Mais à propos de Grimm, ne serez-vous pas un peu surprise que je vous aie déjà écrit sept à huit pages, sans presque vous en dire un mot ? C’est, mon amie, qu’il arrange si bien ses voyages, qu’il sort de la Chevrette au moment que j’y arrive. En vérité, quand il aurait le dessein de me rendre amoureux de sa maîtresse, il ne s’y prendrait pas autrement. Vous concevez bien que je plaisante : il est trop honnête pour avoir cette vue, et je le suis trop, moi, pour qu’elle lui réussît quand il l’aurait.
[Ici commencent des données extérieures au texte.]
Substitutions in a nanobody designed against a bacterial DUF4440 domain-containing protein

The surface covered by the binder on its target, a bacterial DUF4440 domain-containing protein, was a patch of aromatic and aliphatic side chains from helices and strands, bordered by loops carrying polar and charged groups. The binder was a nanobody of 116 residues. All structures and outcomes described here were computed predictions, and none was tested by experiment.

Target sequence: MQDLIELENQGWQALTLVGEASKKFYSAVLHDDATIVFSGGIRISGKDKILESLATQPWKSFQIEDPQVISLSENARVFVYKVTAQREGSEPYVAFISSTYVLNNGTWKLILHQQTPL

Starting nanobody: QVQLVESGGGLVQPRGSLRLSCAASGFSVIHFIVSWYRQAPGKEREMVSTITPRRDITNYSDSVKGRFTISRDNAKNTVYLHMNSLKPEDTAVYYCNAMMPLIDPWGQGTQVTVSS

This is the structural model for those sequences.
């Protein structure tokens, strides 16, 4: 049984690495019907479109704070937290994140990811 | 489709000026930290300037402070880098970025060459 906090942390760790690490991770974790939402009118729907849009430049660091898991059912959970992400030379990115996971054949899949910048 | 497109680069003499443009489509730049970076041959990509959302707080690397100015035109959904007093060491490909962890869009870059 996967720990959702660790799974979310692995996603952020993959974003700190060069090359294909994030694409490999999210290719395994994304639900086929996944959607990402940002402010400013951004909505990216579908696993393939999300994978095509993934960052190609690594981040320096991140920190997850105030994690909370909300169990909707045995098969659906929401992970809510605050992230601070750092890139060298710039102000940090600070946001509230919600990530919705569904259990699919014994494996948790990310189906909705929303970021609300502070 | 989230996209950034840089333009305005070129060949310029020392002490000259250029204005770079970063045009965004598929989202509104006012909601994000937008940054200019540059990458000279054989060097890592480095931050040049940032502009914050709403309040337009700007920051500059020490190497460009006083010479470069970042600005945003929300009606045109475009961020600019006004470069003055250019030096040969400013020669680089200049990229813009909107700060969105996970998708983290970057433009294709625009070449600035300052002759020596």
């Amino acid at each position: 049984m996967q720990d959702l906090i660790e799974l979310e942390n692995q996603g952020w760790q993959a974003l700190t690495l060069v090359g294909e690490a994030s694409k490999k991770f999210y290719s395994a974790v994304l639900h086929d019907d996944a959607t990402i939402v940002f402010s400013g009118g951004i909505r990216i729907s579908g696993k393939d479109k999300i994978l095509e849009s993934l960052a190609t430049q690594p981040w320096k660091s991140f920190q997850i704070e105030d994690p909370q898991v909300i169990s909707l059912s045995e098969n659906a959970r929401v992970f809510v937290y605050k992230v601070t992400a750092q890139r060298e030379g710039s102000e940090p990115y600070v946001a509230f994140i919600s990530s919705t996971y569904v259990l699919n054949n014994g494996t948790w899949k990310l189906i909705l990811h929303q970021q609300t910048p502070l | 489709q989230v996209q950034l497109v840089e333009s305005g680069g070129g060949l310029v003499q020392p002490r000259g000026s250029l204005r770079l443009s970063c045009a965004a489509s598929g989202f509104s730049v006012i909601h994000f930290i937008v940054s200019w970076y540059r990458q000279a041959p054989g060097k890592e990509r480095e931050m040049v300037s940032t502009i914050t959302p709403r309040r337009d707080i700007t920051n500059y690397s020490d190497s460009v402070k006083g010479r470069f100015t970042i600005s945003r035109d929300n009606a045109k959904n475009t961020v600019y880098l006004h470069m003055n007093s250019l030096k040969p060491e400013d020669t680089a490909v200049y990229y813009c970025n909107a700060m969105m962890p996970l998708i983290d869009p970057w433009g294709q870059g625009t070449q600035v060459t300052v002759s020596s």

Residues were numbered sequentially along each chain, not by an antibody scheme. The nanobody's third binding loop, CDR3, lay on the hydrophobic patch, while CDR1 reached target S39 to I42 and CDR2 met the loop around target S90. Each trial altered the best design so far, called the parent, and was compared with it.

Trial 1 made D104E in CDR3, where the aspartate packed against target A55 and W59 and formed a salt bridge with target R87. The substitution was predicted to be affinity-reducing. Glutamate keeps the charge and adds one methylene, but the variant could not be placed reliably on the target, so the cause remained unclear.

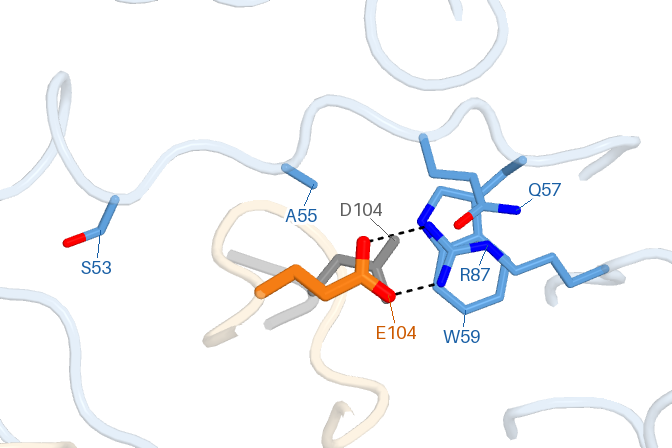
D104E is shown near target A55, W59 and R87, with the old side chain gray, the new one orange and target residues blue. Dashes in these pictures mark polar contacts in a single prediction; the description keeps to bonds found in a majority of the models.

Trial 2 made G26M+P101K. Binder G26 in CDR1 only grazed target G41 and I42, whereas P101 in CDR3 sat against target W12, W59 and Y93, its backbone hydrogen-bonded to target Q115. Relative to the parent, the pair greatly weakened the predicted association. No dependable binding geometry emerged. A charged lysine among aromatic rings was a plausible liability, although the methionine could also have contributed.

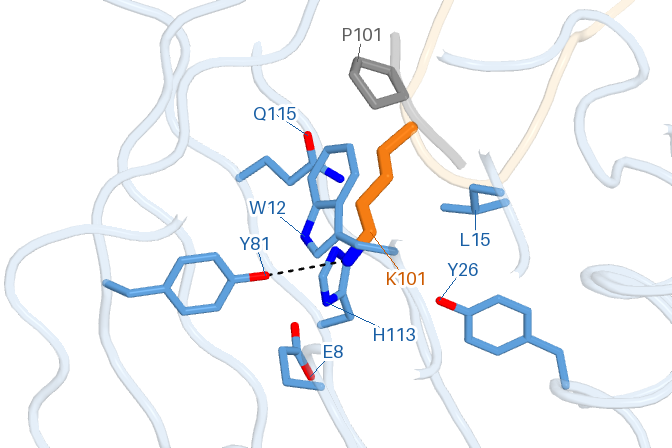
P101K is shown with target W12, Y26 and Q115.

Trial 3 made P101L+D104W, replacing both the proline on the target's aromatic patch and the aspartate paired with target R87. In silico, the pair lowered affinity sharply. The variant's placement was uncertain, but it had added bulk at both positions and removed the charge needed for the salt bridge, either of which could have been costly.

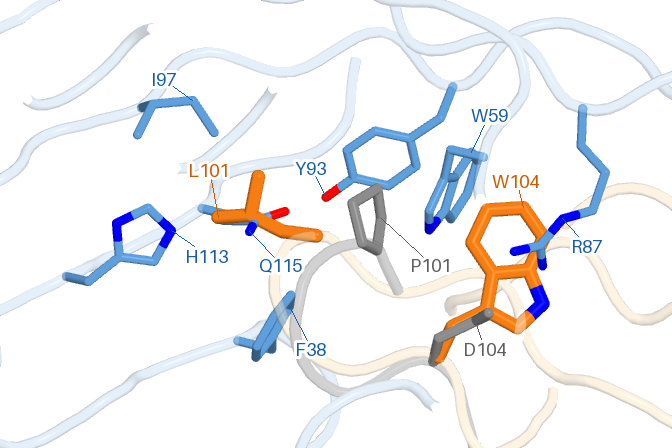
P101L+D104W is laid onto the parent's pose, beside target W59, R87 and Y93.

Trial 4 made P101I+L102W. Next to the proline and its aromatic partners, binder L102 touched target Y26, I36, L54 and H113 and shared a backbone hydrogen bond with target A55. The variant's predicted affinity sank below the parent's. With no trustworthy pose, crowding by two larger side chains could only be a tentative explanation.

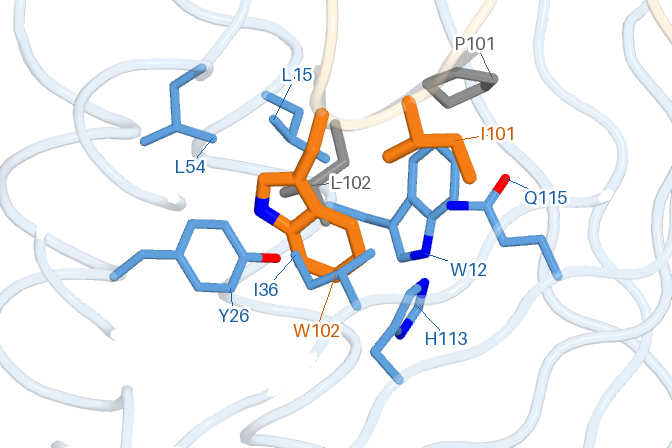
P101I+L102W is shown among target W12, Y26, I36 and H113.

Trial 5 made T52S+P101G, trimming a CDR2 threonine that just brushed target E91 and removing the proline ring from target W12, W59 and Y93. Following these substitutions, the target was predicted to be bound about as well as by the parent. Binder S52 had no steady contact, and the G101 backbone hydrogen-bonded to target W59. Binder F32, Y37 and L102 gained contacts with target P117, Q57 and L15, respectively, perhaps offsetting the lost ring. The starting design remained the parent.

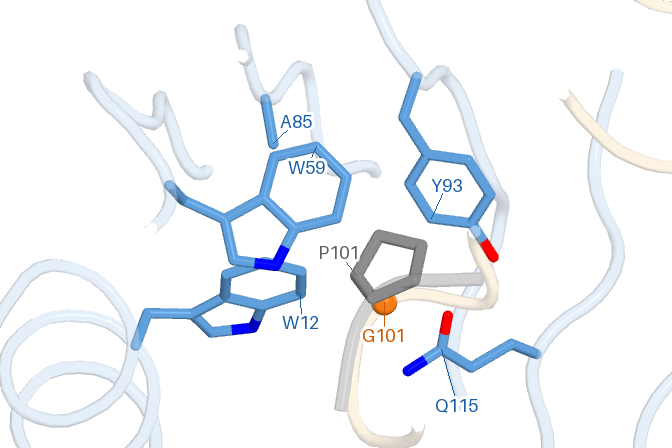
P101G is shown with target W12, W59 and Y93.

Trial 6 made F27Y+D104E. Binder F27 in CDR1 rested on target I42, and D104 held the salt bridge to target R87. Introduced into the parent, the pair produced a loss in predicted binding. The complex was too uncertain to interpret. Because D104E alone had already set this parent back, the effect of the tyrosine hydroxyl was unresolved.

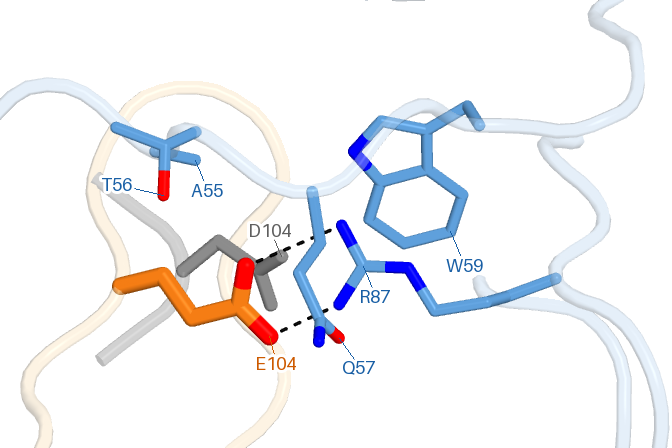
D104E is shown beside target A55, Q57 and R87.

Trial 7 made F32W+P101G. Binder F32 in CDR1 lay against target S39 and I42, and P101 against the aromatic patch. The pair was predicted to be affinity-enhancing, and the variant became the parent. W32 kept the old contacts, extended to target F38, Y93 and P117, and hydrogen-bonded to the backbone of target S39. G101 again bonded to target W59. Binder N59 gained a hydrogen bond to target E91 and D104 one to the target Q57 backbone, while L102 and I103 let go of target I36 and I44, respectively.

Et puis, il est si enfoncé dans la négociation et les mémoires, qu’on ne lui voit pas le bout du nez. Il ne lui reste presque pas un instant pour l’amitié ; et je ne sais quand l’amour trouve le sien. Nous nous sommes un peu promenés, elle et moi, ce matin. Je lui avais trouvé l’air soucieux hier au soir. Je lui en ai demandé le sujet. « C’était une de ces minuties auxquelles, lui disais-je, vous êtes trop heureux tous les deux d’être sensibles au bout de quatre ans. Vous vous examinez donc de bien près ? Vous en êtes donc comme au premier jour ? Eh ! mes amis, tâchez de n’épouser jamais. » L’après-dîner, nous nous sommes encore promenés, lui et elle, Mme d’Houdetot et moi. J’oubliais de vous dire que j’avais trouvé mon vin blanc fort bon, que j’en avais usé peu sobrement, et que ma voisine était fort gaie. Mme d’Houdetot fait de très-jolis vers ; elle m’en a récité quelques-uns qui m’ont fait grand plaisir. Il y a tout plein de simplicité et de délicatesse. Je n’ai osé les lui demander ; mais si je puis lui arracher un hymne aux tétons qui pétille de feu, de chaleur, d’images et de volupté, je vous l’enverrai[2]. Quoiqu’elle ait eu le courage de me le montrer, je n’ai pas eu celui de le demander. Le soir nous avons laissé rentrer les femmes, et nous avons fait le tour du parc, Grimm et moi. Il y avait longtemps que nous ne nous étions vus ; nous avons été fort aises de nous retrouver. Je l’aime sûrement, et j’en suis, je crois,

  1. C’est le sujet du Siège de Calais. Le succès de la pièce de ce titre, donnée par Belloy le 13 février 1765, aura fait renoncer Saurin à son projet. (T.)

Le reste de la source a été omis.